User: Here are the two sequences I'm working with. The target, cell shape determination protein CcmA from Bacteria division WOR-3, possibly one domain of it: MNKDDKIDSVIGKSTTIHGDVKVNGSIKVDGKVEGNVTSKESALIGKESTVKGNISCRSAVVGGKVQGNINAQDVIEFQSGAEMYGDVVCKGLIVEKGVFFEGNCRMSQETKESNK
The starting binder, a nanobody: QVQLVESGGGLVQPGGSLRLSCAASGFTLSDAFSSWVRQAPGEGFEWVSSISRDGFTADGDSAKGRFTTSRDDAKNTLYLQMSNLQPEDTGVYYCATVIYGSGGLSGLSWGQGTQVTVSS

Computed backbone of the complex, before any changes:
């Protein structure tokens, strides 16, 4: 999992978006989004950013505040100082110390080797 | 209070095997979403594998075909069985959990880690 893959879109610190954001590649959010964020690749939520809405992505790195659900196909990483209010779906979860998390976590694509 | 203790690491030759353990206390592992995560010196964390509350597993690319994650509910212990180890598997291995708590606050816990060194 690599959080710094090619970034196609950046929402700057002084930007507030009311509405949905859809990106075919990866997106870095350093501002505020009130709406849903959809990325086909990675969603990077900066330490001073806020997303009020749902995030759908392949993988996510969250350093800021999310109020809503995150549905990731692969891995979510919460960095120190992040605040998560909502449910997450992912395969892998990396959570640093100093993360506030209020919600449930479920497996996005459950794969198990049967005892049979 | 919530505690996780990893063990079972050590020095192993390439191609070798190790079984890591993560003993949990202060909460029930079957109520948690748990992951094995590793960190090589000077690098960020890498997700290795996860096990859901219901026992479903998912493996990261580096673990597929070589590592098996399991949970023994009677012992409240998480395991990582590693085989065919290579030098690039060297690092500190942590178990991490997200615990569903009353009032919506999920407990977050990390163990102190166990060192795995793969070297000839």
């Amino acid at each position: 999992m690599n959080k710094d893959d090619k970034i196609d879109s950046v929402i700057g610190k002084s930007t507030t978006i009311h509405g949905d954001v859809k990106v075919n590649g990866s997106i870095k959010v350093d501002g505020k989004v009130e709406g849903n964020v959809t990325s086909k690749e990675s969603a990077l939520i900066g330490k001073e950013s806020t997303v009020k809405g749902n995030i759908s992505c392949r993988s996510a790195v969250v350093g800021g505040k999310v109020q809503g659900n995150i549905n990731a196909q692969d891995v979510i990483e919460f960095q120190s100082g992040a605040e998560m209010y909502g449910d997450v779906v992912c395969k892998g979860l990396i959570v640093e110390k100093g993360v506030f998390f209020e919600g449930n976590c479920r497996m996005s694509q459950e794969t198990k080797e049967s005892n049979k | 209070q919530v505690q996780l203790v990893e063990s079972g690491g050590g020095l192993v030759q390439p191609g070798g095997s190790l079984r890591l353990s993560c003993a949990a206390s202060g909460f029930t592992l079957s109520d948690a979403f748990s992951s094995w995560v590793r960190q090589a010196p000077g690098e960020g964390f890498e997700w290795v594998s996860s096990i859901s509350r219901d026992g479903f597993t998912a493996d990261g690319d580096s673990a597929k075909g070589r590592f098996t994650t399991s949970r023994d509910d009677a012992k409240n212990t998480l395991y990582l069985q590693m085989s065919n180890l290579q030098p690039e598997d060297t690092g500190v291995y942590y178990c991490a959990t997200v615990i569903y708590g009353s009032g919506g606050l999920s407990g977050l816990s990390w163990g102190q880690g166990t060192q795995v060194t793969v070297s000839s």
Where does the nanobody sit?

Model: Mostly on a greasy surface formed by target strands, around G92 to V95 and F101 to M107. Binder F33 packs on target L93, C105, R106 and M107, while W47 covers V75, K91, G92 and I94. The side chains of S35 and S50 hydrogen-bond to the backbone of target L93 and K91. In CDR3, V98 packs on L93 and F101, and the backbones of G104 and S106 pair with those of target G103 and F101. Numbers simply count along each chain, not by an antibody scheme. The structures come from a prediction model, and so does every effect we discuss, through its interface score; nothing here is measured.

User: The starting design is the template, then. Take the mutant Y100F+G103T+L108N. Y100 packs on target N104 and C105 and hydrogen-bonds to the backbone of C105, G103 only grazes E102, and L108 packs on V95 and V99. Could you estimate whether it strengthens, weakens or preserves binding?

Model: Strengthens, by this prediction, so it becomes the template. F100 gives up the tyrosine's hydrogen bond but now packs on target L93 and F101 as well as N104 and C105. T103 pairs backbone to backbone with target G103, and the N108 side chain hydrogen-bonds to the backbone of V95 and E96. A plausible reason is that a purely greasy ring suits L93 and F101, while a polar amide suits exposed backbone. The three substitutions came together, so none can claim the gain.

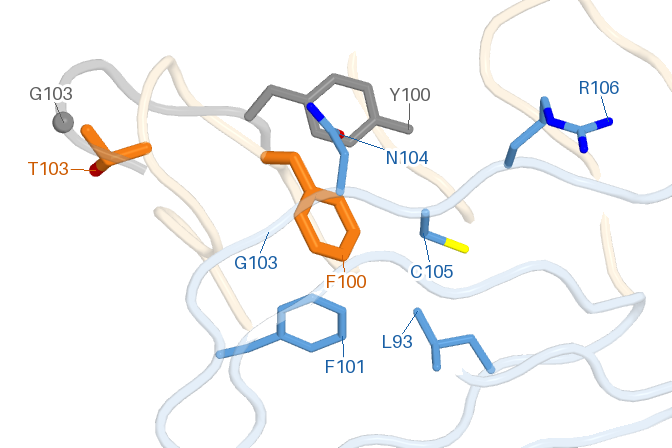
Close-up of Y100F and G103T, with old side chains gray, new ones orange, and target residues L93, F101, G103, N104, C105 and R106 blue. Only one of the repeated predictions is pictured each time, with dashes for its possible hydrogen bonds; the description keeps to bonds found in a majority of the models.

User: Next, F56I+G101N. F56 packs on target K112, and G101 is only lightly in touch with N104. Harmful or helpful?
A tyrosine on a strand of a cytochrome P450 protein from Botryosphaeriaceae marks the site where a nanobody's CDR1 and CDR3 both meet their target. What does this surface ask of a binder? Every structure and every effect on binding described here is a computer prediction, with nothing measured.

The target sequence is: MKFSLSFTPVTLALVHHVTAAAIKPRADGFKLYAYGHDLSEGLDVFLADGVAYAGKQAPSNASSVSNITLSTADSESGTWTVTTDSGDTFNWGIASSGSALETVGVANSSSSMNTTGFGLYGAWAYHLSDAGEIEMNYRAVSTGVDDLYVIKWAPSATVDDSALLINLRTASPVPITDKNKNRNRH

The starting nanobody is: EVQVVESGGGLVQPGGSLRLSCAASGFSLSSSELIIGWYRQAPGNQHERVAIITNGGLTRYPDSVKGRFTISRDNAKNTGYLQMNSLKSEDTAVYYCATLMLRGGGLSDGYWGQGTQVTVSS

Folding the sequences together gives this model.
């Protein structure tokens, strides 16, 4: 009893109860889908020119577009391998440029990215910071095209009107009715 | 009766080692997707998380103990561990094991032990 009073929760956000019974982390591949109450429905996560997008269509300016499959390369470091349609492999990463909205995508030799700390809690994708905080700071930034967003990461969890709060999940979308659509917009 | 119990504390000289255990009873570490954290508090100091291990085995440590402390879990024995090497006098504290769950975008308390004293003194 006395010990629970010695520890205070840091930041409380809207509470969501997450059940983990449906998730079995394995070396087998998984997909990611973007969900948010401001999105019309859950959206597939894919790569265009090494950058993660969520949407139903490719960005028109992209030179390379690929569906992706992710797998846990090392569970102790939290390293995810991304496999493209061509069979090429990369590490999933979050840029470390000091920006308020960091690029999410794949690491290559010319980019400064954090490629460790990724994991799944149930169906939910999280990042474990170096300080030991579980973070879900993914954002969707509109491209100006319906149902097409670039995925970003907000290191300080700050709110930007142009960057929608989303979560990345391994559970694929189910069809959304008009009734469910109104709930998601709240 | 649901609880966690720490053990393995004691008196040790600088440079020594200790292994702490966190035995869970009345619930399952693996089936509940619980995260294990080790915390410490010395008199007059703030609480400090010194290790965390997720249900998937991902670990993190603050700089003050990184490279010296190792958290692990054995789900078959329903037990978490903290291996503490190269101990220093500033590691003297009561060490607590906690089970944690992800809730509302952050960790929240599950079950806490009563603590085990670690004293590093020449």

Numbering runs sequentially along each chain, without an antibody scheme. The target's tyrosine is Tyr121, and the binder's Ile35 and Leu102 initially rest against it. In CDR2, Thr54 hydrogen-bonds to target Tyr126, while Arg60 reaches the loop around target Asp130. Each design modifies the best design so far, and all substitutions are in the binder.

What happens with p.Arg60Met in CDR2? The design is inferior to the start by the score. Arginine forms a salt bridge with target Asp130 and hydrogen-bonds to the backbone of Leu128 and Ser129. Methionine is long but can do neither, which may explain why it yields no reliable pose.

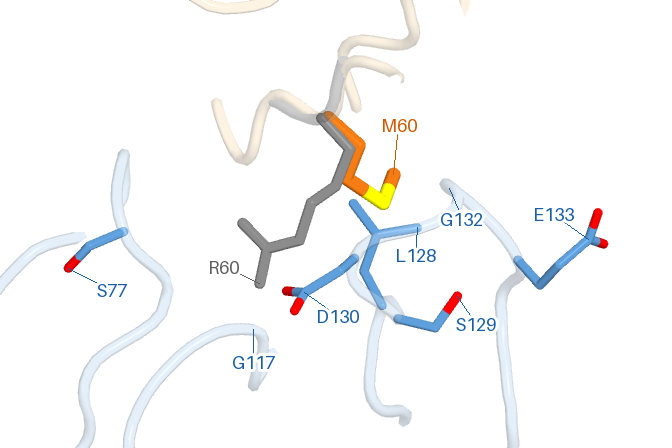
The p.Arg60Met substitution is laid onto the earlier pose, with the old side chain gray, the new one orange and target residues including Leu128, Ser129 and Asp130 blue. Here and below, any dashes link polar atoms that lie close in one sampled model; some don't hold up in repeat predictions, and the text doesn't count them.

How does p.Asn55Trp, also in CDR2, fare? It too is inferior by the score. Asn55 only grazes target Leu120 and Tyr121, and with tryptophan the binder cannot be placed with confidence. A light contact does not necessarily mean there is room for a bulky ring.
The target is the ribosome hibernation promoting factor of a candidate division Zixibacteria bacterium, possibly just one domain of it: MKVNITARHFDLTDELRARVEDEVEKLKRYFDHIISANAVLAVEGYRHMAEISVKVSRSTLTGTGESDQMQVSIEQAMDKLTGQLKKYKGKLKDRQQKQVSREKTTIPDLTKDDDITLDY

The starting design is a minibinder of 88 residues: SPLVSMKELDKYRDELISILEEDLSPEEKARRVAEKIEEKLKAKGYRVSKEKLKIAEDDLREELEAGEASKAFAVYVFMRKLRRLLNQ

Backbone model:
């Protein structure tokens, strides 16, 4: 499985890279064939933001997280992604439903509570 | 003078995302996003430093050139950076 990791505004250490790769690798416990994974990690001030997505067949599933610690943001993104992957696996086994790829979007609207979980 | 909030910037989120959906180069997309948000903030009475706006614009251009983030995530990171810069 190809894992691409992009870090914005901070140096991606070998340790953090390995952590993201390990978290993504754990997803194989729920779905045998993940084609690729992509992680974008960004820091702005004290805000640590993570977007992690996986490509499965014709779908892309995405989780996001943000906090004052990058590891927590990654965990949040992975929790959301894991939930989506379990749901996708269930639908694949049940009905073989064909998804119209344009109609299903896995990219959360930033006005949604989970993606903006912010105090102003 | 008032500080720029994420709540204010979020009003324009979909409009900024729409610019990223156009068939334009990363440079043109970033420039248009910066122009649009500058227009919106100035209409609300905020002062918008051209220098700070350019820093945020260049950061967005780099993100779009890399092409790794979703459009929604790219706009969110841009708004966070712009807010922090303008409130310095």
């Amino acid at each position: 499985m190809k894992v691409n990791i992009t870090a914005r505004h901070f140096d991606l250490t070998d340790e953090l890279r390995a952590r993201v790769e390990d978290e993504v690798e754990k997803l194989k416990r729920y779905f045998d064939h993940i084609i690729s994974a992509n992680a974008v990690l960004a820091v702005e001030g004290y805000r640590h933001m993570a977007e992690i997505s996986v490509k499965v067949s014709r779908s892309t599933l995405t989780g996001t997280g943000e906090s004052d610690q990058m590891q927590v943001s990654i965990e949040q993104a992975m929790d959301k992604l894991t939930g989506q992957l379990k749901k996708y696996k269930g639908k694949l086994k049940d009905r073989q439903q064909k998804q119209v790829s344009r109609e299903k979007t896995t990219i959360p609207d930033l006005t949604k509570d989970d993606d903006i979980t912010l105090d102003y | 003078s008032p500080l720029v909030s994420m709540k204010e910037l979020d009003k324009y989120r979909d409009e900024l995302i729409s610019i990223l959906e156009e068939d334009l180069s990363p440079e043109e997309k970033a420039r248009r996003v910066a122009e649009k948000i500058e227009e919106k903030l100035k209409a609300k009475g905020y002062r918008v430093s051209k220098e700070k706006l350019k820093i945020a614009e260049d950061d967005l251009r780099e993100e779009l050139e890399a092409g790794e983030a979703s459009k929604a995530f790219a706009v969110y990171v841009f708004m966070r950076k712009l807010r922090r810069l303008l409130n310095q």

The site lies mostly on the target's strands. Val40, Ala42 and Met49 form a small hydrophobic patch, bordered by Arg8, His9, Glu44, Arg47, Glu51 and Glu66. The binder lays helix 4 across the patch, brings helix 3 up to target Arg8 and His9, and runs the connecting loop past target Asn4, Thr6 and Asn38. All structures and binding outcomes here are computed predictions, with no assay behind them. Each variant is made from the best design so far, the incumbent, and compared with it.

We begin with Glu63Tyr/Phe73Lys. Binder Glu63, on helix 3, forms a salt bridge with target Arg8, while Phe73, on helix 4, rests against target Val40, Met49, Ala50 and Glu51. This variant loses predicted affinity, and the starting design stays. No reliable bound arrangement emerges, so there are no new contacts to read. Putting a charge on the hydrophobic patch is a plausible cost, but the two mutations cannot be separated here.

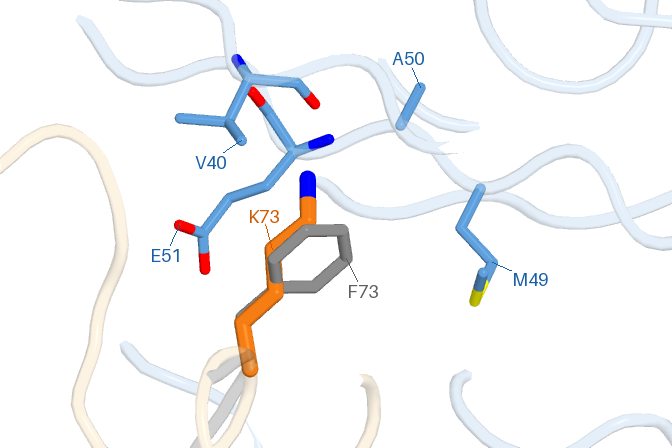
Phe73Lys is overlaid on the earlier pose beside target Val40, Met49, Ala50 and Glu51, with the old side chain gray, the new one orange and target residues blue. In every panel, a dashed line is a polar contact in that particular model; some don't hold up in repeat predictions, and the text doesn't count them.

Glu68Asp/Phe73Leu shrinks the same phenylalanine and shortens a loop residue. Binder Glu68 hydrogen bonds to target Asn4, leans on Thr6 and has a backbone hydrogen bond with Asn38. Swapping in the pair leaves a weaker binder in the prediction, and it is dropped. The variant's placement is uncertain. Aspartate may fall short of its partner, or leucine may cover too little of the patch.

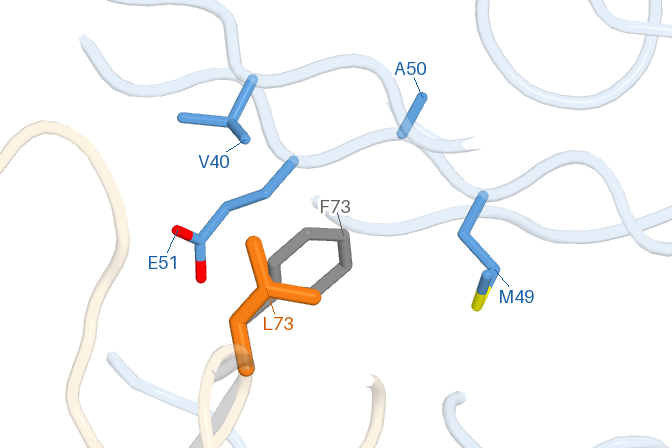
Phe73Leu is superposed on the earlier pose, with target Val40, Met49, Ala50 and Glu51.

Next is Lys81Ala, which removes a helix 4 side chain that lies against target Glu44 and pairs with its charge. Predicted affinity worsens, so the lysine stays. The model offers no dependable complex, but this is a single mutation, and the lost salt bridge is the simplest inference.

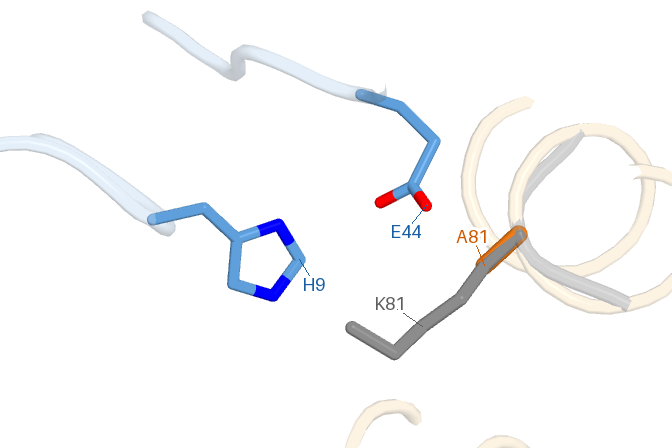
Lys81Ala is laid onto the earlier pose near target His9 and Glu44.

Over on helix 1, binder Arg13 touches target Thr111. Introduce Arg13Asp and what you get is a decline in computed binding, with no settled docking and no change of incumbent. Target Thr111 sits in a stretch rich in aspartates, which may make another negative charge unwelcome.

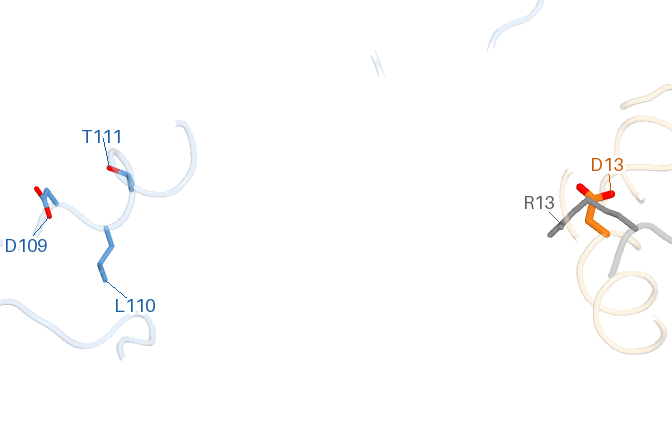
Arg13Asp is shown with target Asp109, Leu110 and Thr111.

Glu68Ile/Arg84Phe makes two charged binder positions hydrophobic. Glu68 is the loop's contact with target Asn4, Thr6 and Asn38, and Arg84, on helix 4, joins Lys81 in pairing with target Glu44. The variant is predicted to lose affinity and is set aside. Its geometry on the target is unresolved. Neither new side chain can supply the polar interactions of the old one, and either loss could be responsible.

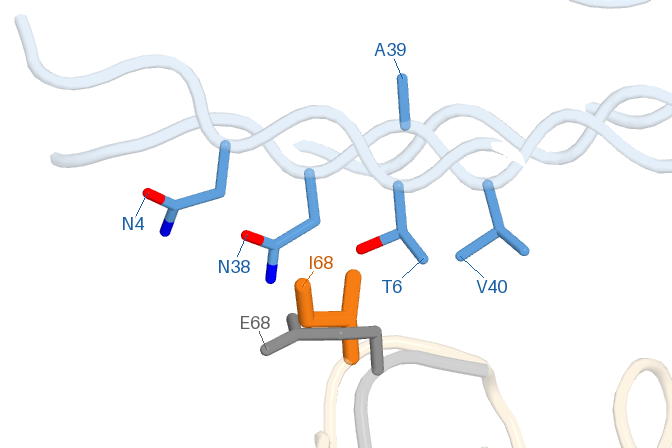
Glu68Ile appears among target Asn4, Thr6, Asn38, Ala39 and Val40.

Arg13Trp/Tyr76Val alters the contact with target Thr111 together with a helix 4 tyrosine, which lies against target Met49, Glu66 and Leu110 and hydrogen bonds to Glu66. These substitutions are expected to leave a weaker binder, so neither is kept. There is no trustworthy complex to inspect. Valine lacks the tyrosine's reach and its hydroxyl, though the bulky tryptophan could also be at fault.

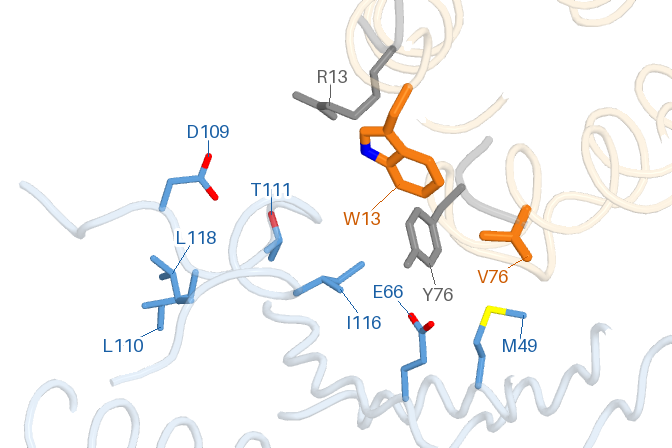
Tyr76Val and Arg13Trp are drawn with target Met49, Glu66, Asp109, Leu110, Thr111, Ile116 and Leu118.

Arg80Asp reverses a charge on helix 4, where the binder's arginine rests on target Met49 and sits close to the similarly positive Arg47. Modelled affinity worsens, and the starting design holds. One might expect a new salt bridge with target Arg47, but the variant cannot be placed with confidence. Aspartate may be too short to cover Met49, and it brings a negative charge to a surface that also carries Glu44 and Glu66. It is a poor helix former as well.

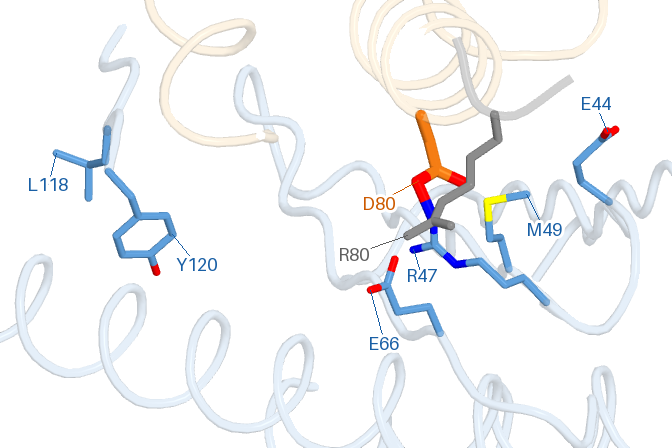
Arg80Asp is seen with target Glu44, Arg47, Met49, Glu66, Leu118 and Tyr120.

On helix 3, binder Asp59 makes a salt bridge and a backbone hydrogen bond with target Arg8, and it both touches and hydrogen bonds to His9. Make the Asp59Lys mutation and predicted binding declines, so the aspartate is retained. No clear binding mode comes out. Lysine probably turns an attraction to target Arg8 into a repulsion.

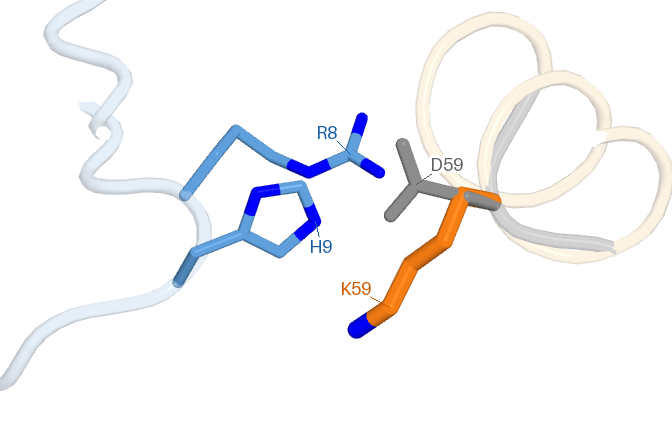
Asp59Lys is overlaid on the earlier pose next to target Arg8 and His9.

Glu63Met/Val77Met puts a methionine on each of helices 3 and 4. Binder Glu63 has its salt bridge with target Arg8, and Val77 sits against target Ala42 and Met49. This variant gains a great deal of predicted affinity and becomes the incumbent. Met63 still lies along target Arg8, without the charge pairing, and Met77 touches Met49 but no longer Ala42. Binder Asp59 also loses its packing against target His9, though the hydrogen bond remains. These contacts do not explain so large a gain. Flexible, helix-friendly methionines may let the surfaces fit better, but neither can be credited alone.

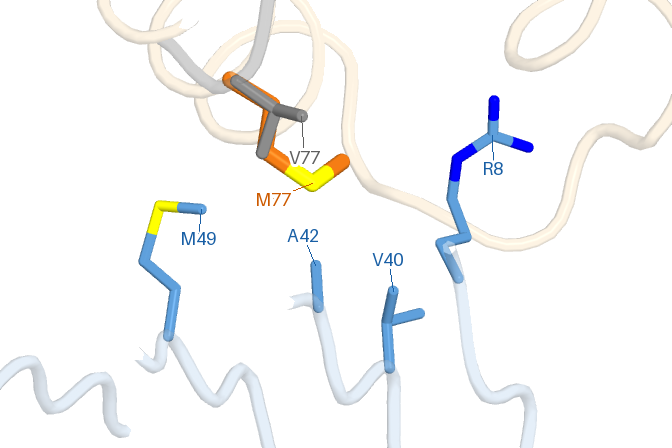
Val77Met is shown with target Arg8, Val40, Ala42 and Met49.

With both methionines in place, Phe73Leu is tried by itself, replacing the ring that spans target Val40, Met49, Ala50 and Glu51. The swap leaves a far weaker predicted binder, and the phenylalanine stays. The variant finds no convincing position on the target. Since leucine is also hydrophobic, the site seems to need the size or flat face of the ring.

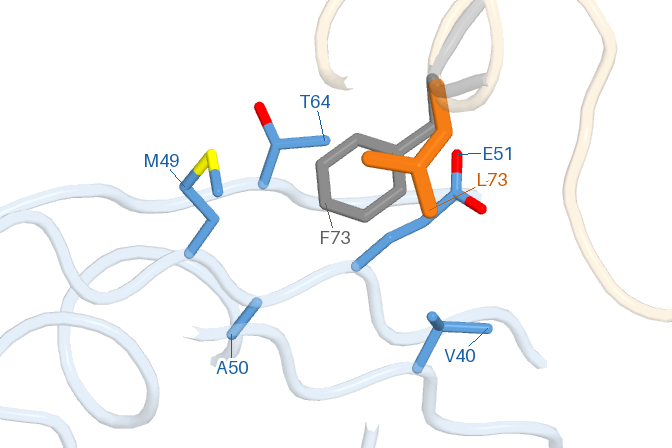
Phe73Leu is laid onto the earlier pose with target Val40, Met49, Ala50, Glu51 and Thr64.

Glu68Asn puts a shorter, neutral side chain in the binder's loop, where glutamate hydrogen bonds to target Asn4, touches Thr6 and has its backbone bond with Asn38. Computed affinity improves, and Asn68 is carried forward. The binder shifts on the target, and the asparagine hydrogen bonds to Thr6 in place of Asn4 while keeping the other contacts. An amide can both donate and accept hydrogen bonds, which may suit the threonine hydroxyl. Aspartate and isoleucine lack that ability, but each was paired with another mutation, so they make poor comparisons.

==============================

Requirement
The lines to report are those in the material above that contain the word "negative"; copy every one of them.

Worked solution
Over on helix 1, binder Arg13 touches target Thr111. Introduce Arg13Asp and what you get is a decline in computed binding, with no settled docking and no change of incumbent. Target Thr111 sits in a stretch rich in aspartates, which may make another negative charge unwelcome.
Arg80Asp reverses a charge on helix 4, where the binder's arginine rests on target Met49 and sits close to the similarly positive Arg47. Modelled affinity worsens, and the starting design holds. One might expect a new salt bridge with target Arg47, but the variant cannot be placed with confidence. Aspartate may be too short to cover Met49, and it brings a negative charge to a surface that also carries Glu44 and Glu66. It is a poor helix former as well.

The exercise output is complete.